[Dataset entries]
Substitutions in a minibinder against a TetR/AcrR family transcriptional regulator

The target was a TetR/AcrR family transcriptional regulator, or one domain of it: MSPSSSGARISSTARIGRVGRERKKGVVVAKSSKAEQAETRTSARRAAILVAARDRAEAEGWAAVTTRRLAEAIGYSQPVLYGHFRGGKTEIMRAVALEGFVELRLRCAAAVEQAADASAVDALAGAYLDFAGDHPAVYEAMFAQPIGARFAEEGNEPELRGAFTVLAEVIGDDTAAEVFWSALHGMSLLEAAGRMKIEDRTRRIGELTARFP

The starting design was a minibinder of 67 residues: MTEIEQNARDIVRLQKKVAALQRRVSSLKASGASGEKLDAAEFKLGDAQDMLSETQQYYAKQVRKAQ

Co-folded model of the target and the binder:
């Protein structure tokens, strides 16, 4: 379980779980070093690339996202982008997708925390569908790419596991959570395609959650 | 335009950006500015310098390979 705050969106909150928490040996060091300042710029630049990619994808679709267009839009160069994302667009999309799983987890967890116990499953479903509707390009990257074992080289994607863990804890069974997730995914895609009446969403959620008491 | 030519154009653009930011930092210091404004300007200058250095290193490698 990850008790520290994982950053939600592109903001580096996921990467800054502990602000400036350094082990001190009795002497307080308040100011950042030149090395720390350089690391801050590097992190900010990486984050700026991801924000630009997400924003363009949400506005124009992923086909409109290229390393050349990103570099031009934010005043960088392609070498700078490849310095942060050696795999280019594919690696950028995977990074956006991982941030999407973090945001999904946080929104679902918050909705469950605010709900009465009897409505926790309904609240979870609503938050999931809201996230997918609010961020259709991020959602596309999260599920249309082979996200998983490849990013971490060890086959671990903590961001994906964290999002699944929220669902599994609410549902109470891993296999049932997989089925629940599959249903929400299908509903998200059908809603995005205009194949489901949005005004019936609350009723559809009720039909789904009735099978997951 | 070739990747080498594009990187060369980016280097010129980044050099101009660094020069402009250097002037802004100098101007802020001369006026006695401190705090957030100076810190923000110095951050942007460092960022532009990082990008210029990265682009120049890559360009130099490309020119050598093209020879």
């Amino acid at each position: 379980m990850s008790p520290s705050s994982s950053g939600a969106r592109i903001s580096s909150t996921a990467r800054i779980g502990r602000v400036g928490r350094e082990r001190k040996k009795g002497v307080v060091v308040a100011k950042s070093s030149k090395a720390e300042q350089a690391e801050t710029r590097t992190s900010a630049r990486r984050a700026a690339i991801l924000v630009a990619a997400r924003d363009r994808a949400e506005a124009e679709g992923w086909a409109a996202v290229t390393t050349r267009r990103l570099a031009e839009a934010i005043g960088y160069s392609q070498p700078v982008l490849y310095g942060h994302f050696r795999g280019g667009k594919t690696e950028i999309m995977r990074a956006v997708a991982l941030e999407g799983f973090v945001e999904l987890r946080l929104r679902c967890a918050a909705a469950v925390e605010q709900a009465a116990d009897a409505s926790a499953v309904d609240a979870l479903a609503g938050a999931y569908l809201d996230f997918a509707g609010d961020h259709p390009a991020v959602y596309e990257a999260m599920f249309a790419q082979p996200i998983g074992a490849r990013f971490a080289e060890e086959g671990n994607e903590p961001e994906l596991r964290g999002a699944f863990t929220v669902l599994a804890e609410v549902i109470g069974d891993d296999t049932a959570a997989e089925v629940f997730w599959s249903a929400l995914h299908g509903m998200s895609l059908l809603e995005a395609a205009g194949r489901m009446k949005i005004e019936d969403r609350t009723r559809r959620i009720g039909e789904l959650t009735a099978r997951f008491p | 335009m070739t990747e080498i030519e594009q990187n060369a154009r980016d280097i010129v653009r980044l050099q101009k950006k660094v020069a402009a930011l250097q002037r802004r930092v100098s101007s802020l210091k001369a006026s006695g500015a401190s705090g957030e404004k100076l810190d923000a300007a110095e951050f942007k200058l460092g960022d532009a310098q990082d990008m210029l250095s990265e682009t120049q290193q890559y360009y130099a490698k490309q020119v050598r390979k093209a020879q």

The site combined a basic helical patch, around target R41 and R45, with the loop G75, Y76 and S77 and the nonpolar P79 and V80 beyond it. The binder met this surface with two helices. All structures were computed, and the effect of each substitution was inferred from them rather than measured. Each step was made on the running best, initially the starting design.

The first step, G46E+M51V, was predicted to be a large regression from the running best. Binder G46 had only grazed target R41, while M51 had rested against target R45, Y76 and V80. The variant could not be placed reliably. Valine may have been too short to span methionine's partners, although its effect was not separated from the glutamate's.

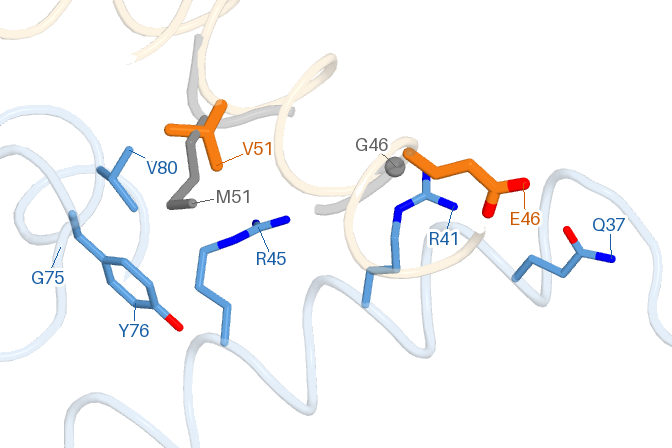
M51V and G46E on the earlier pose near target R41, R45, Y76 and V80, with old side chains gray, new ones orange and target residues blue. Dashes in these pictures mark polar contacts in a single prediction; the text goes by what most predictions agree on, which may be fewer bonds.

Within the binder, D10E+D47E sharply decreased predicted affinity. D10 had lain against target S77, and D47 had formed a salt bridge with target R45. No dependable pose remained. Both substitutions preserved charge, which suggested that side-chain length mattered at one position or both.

**Description of the task:** Output, exactly and in full, the lines from the start of the entries above through the line that contains "Co-folded model of".

**Exercise answer:**
Substitutions in a minibinder against a TetR/AcrR family transcriptional regulator

The target was a TetR/AcrR family transcriptional regulator, or one domain of it: MSPSSSGARISSTARIGRVGRERKKGVVVAKSSKAEQAETRTSARRAAILVAARDRAEAEGWAAVTTRRLAEAIGYSQPVLYGHFRGGKTEIMRAVALEGFVELRLRCAAAVEQAADASAVDALAGAYLDFAGDHPAVYEAMFAQPIGARFAEEGNEPELRGAFTVLAEVIGDDTAAEVFWSALHGMSLLEAAGRMKIEDRTRRIGELTARFP

The starting design was a minibinder of 67 residues: MTEIEQNARDIVRLQKKVAALQRRVSSLKASGASGEKLDAAEFKLGDAQDMLSETQQYYAKQVRKAQ

Co-folded model of the target and the binder:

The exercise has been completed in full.